Records for the task >>
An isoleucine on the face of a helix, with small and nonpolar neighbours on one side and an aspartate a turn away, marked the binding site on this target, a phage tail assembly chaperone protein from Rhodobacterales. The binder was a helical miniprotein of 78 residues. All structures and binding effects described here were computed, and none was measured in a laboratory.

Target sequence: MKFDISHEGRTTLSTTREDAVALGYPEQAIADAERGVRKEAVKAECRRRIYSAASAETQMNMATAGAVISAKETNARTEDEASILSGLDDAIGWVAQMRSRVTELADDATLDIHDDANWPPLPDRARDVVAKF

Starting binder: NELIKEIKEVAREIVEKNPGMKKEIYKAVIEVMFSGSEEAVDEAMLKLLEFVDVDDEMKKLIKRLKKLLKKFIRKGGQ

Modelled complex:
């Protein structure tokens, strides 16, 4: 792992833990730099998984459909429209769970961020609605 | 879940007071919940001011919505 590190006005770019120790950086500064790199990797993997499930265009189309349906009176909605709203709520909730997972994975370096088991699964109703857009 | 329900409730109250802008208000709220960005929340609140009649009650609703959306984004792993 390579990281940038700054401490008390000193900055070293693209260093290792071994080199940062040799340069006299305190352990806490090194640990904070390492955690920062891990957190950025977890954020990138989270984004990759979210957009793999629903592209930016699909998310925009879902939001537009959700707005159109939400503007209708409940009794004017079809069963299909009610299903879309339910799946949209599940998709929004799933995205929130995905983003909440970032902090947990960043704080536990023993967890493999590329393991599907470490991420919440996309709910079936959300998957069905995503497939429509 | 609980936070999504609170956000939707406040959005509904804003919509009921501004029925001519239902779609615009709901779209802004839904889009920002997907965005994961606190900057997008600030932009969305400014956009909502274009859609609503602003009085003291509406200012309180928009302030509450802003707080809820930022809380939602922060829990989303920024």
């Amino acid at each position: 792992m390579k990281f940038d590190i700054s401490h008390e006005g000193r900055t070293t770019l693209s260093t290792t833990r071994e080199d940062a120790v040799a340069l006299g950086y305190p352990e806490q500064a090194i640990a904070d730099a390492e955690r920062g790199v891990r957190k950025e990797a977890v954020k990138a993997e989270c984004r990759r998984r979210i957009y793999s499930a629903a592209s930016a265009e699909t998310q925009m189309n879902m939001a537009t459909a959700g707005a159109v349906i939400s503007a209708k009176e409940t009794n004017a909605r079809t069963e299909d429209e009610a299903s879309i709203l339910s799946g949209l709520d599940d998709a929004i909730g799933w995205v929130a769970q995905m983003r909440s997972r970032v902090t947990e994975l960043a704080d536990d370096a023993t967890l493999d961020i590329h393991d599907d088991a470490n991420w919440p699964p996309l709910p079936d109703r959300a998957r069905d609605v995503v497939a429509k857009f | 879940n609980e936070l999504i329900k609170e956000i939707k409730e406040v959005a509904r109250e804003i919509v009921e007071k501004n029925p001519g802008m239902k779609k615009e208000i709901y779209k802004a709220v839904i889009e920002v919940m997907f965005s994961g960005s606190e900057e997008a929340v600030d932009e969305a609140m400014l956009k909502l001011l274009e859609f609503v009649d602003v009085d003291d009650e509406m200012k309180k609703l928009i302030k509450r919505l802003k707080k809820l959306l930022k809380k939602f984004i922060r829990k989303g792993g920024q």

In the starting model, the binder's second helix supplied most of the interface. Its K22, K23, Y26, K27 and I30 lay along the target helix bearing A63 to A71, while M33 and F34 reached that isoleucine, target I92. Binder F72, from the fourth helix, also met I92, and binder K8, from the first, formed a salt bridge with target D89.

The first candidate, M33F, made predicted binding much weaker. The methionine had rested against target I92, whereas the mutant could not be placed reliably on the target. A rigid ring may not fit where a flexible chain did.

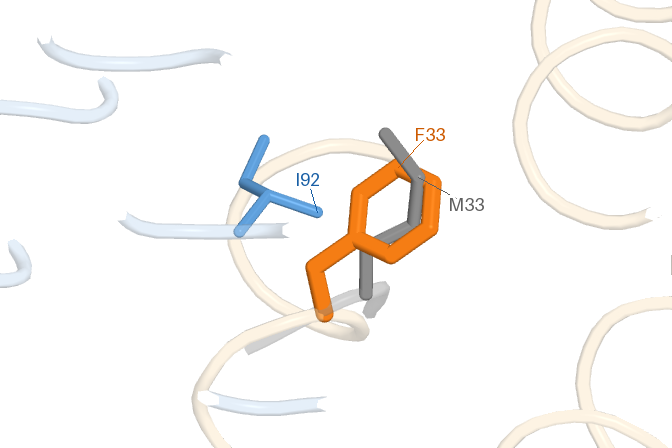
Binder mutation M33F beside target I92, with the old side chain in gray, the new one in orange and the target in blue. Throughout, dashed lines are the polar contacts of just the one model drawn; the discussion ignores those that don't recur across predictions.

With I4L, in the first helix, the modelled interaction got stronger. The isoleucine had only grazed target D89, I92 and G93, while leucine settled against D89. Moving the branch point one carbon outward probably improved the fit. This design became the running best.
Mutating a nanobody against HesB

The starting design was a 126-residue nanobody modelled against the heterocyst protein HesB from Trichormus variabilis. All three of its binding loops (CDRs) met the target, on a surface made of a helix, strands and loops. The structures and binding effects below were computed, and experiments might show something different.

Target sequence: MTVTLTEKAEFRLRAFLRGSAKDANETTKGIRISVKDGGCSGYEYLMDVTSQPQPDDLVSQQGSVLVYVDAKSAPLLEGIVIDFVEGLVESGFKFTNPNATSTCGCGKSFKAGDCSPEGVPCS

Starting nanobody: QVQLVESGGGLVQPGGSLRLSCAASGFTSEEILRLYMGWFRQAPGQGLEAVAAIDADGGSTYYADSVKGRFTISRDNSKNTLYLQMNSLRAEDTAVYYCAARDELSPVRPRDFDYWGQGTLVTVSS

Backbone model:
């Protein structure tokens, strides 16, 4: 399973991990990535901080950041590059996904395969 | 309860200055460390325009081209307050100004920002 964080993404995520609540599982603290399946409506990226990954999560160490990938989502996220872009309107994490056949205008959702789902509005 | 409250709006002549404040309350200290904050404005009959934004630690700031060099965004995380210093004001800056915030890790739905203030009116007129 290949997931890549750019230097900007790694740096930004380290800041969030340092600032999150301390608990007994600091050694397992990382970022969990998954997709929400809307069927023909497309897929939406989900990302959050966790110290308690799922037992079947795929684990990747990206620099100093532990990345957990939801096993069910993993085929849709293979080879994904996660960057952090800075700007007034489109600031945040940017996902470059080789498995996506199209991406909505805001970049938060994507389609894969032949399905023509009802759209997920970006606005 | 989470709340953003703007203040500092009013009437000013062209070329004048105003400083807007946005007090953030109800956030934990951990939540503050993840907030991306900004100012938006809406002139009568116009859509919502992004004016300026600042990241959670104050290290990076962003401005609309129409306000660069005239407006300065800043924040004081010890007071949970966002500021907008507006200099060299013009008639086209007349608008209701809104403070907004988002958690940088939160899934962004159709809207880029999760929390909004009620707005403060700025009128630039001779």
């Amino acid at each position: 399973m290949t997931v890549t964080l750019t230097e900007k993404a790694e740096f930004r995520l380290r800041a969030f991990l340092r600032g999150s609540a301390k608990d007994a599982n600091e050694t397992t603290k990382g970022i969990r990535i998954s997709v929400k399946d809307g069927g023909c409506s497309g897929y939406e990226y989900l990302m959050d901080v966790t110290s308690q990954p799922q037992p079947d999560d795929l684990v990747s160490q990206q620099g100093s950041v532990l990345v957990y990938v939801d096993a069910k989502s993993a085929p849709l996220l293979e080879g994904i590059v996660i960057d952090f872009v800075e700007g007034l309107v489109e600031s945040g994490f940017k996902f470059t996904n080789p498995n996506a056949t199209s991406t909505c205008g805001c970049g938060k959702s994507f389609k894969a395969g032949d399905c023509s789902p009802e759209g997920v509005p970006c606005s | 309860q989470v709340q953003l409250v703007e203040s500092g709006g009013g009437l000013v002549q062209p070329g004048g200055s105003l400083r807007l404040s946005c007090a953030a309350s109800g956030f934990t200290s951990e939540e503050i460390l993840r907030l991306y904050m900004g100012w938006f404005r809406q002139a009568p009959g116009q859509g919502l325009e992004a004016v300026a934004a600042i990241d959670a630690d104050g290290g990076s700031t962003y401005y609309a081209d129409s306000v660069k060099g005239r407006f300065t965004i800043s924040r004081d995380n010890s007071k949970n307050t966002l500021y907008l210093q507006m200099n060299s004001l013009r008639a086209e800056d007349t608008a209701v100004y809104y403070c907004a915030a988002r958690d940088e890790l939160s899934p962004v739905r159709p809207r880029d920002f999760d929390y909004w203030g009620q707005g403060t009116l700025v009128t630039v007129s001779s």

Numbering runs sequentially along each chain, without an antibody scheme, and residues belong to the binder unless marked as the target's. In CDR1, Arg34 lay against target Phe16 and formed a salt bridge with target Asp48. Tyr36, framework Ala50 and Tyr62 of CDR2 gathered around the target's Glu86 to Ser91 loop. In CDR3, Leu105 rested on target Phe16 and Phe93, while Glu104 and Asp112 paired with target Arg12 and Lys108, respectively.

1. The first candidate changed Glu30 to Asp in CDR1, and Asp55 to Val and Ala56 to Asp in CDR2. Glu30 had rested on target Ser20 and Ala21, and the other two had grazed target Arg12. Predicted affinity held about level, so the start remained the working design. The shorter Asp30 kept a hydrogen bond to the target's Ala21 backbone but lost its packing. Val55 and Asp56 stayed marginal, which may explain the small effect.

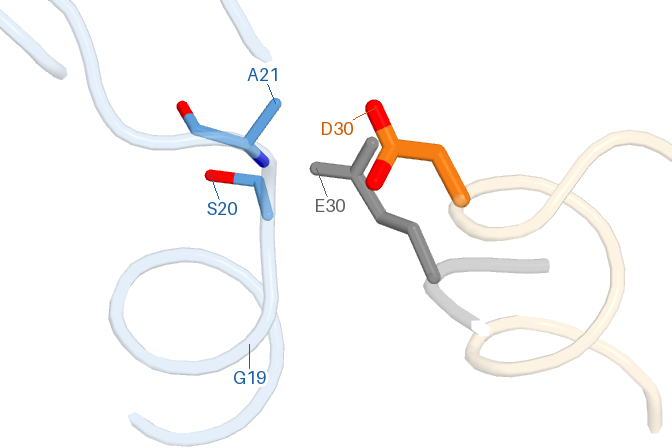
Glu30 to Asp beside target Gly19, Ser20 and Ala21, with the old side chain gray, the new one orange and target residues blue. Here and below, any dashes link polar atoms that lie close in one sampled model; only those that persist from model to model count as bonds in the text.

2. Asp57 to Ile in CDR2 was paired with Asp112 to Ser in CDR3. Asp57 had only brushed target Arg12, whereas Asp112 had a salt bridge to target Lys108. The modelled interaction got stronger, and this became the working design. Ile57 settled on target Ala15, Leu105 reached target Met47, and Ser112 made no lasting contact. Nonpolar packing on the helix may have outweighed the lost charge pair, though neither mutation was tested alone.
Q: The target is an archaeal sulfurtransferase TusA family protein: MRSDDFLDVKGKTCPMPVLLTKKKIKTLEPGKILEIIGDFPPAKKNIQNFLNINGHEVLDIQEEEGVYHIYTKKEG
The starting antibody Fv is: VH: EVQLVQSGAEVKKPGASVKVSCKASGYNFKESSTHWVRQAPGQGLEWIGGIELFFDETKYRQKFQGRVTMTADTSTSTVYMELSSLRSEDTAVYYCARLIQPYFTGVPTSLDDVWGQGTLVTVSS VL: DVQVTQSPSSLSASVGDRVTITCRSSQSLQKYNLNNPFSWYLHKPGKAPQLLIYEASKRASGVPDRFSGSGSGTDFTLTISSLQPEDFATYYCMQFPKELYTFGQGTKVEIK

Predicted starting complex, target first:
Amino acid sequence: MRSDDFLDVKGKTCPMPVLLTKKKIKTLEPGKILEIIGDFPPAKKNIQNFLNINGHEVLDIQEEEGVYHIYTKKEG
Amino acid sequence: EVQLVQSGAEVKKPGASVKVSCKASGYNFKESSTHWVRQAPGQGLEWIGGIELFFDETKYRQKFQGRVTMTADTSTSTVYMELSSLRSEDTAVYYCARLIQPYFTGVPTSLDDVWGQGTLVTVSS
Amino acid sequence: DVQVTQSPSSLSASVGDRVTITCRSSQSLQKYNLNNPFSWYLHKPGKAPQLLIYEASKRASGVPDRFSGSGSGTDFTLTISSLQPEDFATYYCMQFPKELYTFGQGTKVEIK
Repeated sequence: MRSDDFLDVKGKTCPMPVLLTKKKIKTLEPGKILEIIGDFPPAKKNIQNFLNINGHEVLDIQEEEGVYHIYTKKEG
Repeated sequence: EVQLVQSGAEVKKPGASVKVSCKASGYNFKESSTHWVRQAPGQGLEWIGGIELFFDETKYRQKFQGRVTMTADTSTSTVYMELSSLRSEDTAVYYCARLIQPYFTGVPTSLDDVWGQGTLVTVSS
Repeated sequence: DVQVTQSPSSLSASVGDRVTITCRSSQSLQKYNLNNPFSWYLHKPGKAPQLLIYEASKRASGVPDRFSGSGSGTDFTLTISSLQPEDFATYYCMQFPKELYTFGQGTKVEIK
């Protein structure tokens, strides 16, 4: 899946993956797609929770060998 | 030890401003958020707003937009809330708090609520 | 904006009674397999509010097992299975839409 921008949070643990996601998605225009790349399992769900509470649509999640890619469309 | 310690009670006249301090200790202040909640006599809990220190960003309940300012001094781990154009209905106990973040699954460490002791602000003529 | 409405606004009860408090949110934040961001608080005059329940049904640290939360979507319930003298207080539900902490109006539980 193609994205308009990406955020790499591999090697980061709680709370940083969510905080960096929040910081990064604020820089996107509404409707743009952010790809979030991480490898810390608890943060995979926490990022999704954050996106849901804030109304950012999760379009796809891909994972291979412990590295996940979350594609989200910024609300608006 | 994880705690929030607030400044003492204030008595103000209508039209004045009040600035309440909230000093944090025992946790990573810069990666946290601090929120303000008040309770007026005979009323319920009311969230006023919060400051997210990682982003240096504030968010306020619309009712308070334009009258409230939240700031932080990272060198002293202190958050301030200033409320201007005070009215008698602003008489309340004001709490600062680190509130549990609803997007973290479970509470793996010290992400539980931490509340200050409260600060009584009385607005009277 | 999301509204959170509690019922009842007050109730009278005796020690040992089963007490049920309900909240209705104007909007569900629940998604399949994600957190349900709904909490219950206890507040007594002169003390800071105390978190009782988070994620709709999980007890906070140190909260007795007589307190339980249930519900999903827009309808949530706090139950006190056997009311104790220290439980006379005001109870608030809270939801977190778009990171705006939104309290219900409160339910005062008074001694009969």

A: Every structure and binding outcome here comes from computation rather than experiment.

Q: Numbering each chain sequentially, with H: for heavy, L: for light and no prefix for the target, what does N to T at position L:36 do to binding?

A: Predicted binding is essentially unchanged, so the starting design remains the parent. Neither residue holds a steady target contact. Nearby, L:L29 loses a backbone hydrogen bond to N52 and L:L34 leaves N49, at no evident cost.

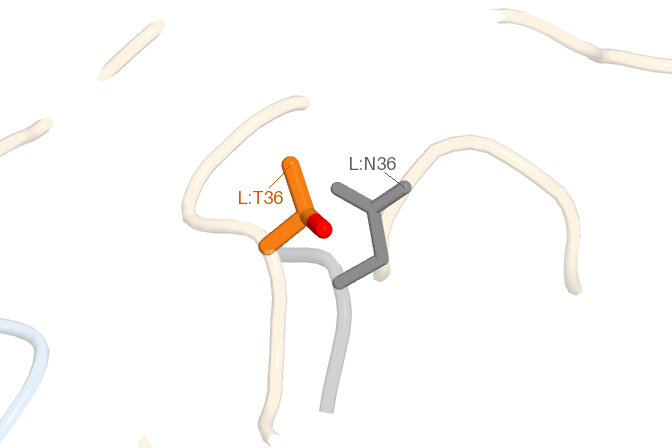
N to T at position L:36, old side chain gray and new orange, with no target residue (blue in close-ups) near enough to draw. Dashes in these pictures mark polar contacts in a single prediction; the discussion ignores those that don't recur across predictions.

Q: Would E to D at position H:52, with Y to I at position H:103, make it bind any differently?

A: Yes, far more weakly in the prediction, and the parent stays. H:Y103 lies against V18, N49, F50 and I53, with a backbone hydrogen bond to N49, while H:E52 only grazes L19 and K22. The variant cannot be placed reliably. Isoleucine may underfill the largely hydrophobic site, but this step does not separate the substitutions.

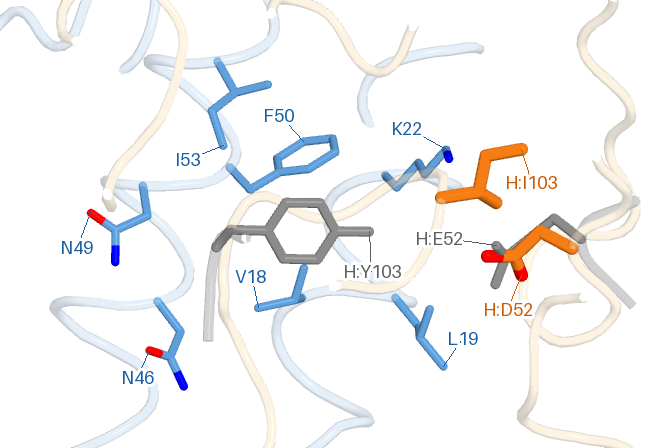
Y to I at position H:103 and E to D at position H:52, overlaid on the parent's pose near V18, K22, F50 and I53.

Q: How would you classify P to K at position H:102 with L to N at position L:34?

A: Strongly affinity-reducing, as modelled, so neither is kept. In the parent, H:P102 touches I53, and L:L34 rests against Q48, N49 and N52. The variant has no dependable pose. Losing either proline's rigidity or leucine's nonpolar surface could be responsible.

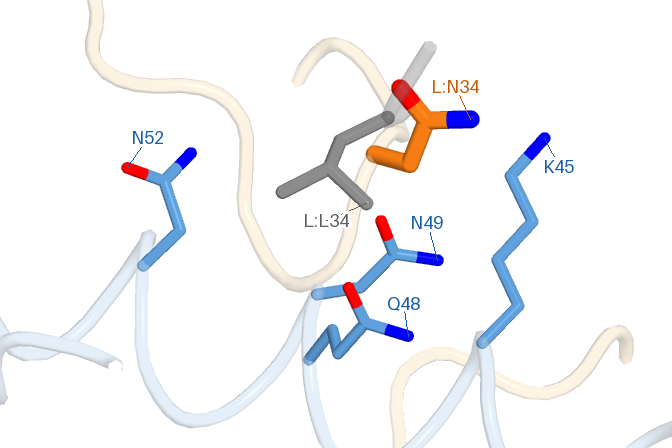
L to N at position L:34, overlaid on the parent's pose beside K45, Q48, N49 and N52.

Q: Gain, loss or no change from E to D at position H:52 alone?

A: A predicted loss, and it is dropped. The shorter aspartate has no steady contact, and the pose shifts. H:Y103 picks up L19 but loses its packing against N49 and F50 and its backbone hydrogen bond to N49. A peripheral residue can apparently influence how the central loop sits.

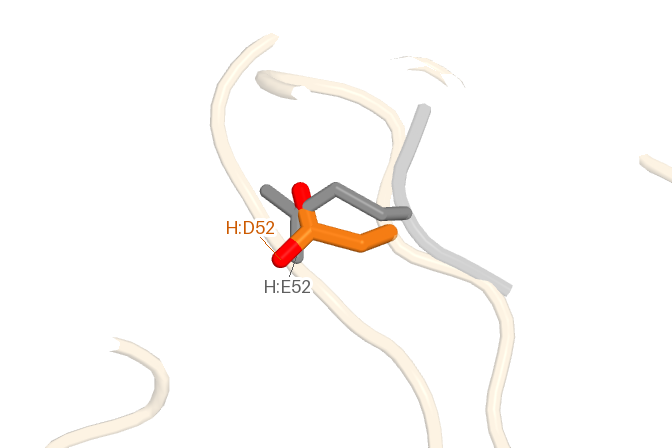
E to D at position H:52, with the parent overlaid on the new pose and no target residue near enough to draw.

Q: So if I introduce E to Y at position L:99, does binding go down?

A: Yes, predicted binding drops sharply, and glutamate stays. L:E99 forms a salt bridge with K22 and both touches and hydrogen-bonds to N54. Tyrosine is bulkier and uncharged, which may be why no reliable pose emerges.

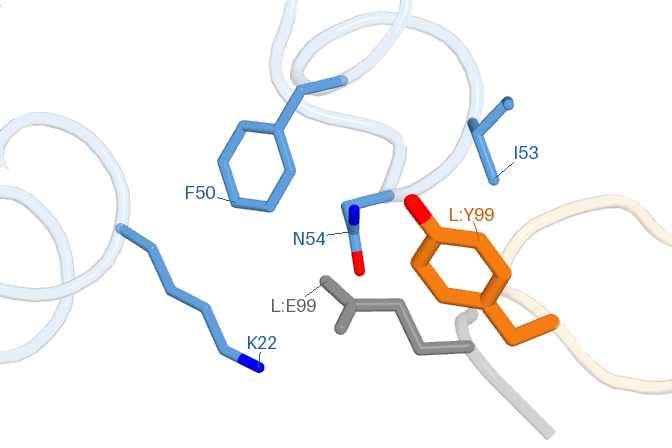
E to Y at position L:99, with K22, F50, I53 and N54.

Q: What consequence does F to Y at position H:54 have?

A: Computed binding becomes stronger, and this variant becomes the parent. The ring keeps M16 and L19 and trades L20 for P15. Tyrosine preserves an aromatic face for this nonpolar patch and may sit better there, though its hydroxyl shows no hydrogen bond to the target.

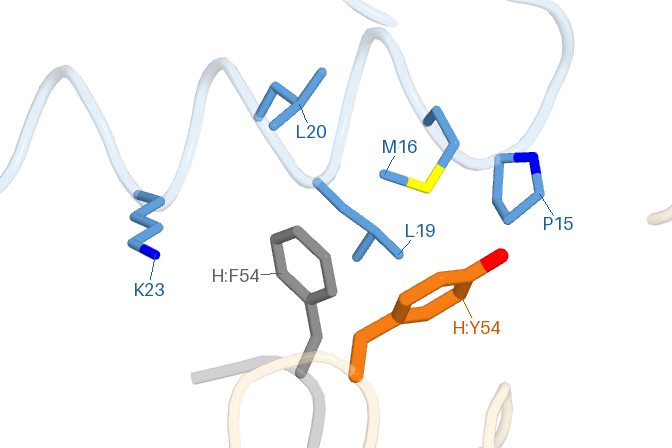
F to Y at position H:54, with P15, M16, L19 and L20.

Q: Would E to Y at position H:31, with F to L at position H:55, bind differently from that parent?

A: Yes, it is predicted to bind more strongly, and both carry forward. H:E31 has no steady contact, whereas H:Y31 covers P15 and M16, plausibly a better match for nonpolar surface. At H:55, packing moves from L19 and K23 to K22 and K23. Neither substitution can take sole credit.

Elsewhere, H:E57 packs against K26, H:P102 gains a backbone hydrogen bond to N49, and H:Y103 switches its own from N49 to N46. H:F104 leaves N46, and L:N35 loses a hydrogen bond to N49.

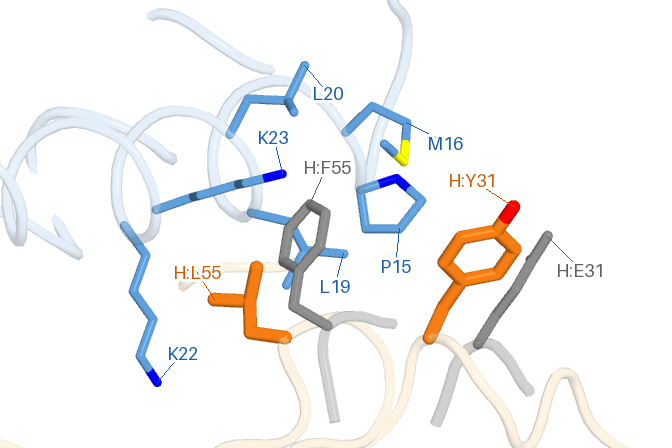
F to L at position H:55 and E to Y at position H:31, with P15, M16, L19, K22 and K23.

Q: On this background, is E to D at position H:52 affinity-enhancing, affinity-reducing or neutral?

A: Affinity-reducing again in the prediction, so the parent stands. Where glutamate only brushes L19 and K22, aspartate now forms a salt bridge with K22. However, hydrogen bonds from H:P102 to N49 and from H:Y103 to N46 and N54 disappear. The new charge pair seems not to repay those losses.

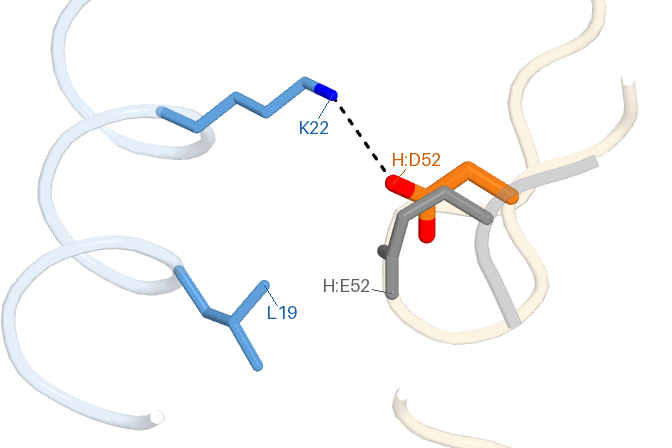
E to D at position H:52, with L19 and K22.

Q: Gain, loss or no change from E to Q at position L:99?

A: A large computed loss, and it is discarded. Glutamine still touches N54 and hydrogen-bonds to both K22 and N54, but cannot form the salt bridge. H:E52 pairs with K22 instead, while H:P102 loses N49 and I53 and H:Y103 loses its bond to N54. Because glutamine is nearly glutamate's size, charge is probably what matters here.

What is required >> Up to and including the last line of the listing, starting at the line with "Elsewhere, H:E57 packs", extract every line exactly and leave out the pictures.

Response >>
Elsewhere, H:E57 packs against K26, H:P102 gains a backbone hydrogen bond to N49, and H:Y103 switches its own from N49 to N46. H:F104 leaves N46, and L:N35 loses a hydrogen bond to N49.

F to L at position H:55 and E to Y at position H:31, with P15, M16, L19, K22 and K23.

Q: On this background, is E to D at position H:52 affinity-enhancing, affinity-reducing or neutral?

A: Affinity-reducing again in the prediction, so the parent stands. Where glutamate only brushes L19 and K22, aspartate now forms a salt bridge with K22. However, hydrogen bonds from H:P102 to N49 and from H:Y103 to N46 and N54 disappear. The new charge pair seems not to repay those losses.

E to D at position H:52, with L19 and K22.

Q: Gain, loss or no change from E to Q at position L:99?

A: A large computed loss, and it is discarded. Glutamine still touches N54 and hydrogen-bonds to both K22 and N54, but cannot form the salt bridge. H:E52 pairs with K22 instead, while H:P102 loses N49 and I53 and H:Y103 loses its bond to N54. Because glutamine is nearly glutamate's size, charge is probably what matters here.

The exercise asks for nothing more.